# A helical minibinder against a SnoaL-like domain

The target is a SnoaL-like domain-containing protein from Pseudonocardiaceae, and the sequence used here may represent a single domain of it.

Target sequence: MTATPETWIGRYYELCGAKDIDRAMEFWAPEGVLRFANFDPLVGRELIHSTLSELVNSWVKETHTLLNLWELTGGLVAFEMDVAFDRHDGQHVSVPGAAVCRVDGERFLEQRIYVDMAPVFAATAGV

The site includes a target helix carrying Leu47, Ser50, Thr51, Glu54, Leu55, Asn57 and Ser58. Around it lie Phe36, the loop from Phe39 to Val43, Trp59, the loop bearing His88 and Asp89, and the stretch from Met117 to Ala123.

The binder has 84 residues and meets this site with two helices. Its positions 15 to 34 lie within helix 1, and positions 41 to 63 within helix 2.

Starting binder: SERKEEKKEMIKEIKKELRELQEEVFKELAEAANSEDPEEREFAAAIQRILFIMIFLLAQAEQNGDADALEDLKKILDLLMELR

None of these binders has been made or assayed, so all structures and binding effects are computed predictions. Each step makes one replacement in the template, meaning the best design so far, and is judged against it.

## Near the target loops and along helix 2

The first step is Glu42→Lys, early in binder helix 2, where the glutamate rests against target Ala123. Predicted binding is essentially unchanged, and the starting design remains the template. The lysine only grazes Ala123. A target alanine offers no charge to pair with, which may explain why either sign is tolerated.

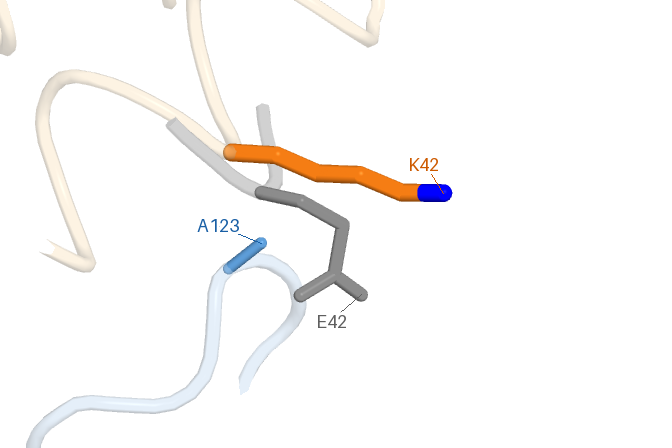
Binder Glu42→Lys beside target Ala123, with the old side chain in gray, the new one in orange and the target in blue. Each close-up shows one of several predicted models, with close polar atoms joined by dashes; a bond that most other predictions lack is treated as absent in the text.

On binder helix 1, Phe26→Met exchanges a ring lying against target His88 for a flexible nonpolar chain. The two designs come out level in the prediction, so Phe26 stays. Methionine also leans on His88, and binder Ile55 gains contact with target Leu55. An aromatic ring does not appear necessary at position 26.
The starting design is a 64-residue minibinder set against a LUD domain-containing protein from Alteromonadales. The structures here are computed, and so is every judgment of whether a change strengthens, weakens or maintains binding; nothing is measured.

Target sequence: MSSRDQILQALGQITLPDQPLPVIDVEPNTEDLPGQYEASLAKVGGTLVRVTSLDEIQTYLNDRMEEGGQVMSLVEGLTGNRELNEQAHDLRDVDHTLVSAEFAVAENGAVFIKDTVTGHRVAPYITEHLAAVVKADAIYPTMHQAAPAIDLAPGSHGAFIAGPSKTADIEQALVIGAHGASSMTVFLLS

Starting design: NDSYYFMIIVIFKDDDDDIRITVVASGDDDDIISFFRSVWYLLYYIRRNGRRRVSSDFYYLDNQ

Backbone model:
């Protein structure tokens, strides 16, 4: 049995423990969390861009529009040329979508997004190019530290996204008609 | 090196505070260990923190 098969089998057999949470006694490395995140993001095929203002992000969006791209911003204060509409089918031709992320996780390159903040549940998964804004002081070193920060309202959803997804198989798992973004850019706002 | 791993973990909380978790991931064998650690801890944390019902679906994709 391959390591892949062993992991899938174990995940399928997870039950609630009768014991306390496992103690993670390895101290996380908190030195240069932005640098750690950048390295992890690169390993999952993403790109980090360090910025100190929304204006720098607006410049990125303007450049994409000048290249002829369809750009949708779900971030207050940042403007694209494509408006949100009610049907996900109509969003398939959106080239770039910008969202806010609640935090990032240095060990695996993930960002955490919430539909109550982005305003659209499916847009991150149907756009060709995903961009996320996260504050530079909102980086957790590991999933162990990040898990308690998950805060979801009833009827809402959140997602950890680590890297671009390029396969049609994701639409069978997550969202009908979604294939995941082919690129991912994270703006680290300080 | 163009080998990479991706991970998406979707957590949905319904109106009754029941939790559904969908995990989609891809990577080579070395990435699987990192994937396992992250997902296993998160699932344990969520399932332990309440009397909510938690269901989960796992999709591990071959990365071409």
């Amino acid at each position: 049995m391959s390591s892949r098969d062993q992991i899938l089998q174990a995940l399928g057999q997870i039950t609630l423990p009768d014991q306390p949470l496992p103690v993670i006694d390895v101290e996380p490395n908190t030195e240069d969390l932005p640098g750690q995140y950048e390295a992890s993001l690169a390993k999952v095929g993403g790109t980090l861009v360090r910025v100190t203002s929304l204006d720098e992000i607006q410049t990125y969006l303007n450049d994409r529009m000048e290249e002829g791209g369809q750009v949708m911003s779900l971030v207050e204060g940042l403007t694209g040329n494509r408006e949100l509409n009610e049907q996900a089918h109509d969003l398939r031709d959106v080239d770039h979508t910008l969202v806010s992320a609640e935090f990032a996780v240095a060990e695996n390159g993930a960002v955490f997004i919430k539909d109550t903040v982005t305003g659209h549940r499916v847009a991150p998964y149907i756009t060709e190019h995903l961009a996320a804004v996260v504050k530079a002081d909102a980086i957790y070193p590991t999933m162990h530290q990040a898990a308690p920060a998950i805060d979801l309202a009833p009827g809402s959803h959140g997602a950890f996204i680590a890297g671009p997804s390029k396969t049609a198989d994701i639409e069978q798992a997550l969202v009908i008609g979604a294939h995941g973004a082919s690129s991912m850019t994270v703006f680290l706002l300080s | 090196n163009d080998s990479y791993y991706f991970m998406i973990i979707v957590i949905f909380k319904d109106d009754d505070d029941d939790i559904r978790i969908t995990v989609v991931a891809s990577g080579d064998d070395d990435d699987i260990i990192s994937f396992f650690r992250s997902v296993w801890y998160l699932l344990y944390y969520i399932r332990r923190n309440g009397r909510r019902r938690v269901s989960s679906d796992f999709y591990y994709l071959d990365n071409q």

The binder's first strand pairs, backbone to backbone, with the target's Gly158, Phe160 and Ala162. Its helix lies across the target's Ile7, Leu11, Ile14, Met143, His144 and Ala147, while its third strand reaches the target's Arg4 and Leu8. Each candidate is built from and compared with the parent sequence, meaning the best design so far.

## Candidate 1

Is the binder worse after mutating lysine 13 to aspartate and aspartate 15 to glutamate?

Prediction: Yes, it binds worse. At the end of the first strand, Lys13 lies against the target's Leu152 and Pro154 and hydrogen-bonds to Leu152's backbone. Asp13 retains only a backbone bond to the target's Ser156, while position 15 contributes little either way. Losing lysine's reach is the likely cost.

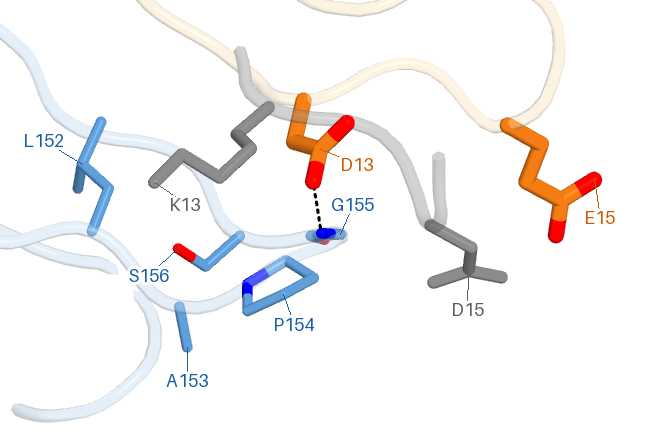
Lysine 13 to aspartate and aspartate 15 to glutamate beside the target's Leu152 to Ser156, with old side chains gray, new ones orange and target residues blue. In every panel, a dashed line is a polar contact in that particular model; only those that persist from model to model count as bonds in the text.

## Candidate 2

---

▸ Prompt: Scan the records above. Return every line with "binding" in it.

▸ Response below:
None of these binders has been made or assayed, so all structures and binding effects are computed predictions. Each step makes one replacement in the template, meaning the best design so far, and is judged against it.
The first step is Glu42→Lys, early in binder helix 2, where the glutamate rests against target Ala123. Predicted binding is essentially unchanged, and the starting design remains the template. The lysine only grazes Ala123. A target alanine offers no charge to pair with, which may explain why either sign is tolerated.
The starting design is a 64-residue minibinder set against a LUD domain-containing protein from Alteromonadales. The structures here are computed, and so is every judgment of whether a change strengthens, weakens or maintains binding; nothing is measured.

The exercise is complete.